# EXERCISE REQUIREMENTS
The material below holds a span beginning at the line with "## 1. F19W+F85L+R89E" and ending at the line with "What does F19W+F85L+R89E". Quote that span exactly, both ends included, and only that span.

# RECORDS FOR THIS EXERCISE
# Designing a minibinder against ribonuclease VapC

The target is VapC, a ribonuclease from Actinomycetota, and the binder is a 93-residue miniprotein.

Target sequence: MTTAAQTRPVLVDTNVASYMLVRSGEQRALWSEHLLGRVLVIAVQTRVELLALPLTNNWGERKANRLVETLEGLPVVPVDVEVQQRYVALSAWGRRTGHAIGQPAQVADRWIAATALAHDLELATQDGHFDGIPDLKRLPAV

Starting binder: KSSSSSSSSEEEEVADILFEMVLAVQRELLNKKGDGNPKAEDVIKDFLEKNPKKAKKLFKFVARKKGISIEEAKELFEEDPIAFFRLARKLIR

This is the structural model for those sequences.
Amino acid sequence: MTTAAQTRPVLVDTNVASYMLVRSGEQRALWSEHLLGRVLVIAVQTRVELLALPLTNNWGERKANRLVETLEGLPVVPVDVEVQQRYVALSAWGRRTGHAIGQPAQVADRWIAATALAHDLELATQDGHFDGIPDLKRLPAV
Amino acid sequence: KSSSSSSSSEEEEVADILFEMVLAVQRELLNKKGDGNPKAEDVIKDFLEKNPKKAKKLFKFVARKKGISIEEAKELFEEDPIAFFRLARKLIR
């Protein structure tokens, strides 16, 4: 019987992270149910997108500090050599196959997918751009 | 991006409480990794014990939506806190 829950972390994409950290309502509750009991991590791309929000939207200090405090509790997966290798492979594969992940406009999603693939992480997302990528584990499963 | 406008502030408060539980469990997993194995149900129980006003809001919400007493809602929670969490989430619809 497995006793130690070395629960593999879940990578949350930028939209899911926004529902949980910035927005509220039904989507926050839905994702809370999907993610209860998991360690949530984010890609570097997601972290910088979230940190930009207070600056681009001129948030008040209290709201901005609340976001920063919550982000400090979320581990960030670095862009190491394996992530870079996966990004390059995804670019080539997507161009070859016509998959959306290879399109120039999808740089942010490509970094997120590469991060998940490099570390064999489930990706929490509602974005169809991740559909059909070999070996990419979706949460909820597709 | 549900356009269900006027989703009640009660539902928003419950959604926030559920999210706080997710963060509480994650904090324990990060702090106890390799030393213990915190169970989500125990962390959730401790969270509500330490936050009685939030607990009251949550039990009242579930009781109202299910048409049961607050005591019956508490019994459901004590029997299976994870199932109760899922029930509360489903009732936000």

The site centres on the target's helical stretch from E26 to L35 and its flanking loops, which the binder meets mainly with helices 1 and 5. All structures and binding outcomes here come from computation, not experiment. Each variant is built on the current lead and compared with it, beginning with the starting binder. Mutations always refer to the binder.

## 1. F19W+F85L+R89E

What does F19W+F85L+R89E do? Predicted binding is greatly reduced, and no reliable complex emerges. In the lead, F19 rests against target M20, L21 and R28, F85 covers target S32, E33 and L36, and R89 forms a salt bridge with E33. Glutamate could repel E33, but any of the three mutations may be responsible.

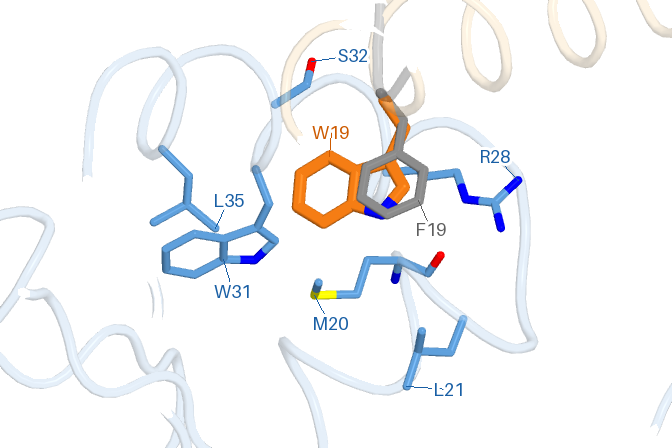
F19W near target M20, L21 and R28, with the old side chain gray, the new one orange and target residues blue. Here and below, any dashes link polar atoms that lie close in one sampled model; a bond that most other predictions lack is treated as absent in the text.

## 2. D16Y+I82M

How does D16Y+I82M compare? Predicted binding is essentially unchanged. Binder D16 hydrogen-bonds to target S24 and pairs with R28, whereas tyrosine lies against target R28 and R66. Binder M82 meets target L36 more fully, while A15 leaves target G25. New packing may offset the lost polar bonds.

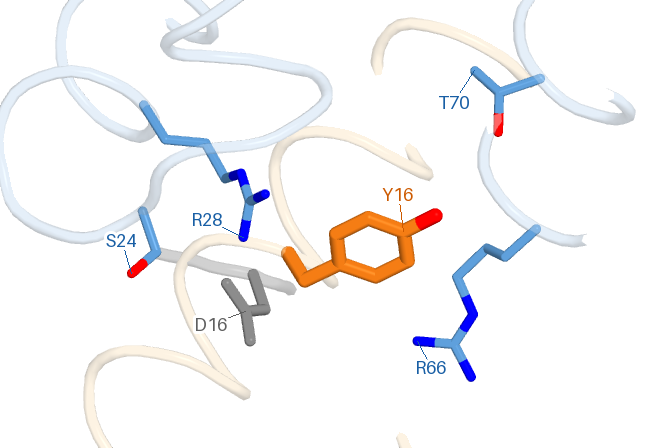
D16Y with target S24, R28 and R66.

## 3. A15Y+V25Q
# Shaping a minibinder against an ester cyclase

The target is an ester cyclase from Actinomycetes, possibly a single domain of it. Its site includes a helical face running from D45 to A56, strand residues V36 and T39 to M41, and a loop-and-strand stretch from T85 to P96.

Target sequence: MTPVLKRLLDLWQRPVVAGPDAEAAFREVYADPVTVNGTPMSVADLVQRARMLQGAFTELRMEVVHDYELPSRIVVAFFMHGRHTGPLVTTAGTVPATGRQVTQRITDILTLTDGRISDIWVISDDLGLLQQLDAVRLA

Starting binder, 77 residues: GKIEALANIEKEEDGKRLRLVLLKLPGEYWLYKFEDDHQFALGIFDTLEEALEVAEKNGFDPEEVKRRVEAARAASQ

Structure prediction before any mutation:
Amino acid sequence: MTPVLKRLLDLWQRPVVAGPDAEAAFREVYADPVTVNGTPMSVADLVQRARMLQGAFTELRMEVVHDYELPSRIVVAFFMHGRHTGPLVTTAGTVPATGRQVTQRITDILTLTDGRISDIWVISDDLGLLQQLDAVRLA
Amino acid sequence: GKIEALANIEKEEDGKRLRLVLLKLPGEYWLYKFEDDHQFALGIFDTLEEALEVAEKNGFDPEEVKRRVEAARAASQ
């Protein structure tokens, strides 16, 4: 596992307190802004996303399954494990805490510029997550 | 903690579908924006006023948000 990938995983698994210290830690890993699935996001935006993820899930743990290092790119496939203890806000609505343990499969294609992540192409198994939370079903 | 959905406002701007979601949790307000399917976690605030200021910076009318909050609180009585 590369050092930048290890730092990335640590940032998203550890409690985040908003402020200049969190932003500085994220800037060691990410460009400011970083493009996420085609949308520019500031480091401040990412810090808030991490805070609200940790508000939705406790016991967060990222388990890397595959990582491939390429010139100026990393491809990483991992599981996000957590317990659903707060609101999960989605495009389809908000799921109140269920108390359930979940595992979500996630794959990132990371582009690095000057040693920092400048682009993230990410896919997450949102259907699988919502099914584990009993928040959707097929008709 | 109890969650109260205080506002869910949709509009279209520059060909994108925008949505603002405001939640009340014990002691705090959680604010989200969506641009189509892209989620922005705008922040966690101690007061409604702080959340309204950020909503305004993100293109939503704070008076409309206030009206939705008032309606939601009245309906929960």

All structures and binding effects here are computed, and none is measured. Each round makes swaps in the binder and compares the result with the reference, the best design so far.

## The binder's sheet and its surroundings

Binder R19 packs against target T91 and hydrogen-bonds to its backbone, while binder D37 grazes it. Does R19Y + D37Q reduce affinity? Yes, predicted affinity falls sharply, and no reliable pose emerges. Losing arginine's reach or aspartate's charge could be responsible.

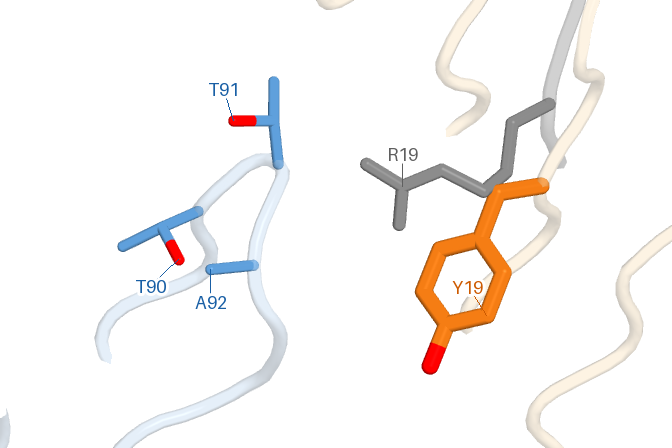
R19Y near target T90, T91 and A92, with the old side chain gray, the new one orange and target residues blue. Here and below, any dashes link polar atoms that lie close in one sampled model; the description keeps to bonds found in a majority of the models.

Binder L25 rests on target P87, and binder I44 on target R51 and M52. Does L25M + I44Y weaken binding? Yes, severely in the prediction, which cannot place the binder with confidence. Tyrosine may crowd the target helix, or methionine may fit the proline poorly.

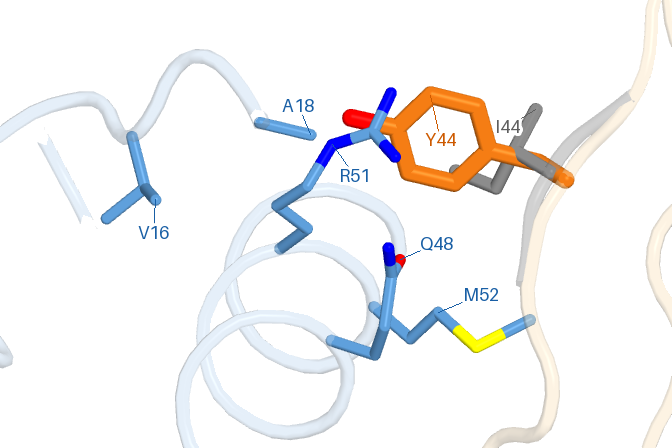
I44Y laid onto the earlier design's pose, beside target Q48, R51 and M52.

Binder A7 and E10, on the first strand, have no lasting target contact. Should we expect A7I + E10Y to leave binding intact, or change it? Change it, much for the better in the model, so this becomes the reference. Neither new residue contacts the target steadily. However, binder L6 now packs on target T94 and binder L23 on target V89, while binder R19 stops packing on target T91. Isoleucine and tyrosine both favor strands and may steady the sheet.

# SOLUTION TO THIS PROBLEM
## 1. F19W+F85L+R89E

What does F19W+F85L+R89E do? Predicted binding is greatly reduced, and no reliable complex emerges. In the lead, F19 rests against target M20, L21 and R28, F85 covers target S32, E33 and L36, and R89 forms a salt bridge with E33. Glutamate could repel E33, but any of the three mutations may be responsible.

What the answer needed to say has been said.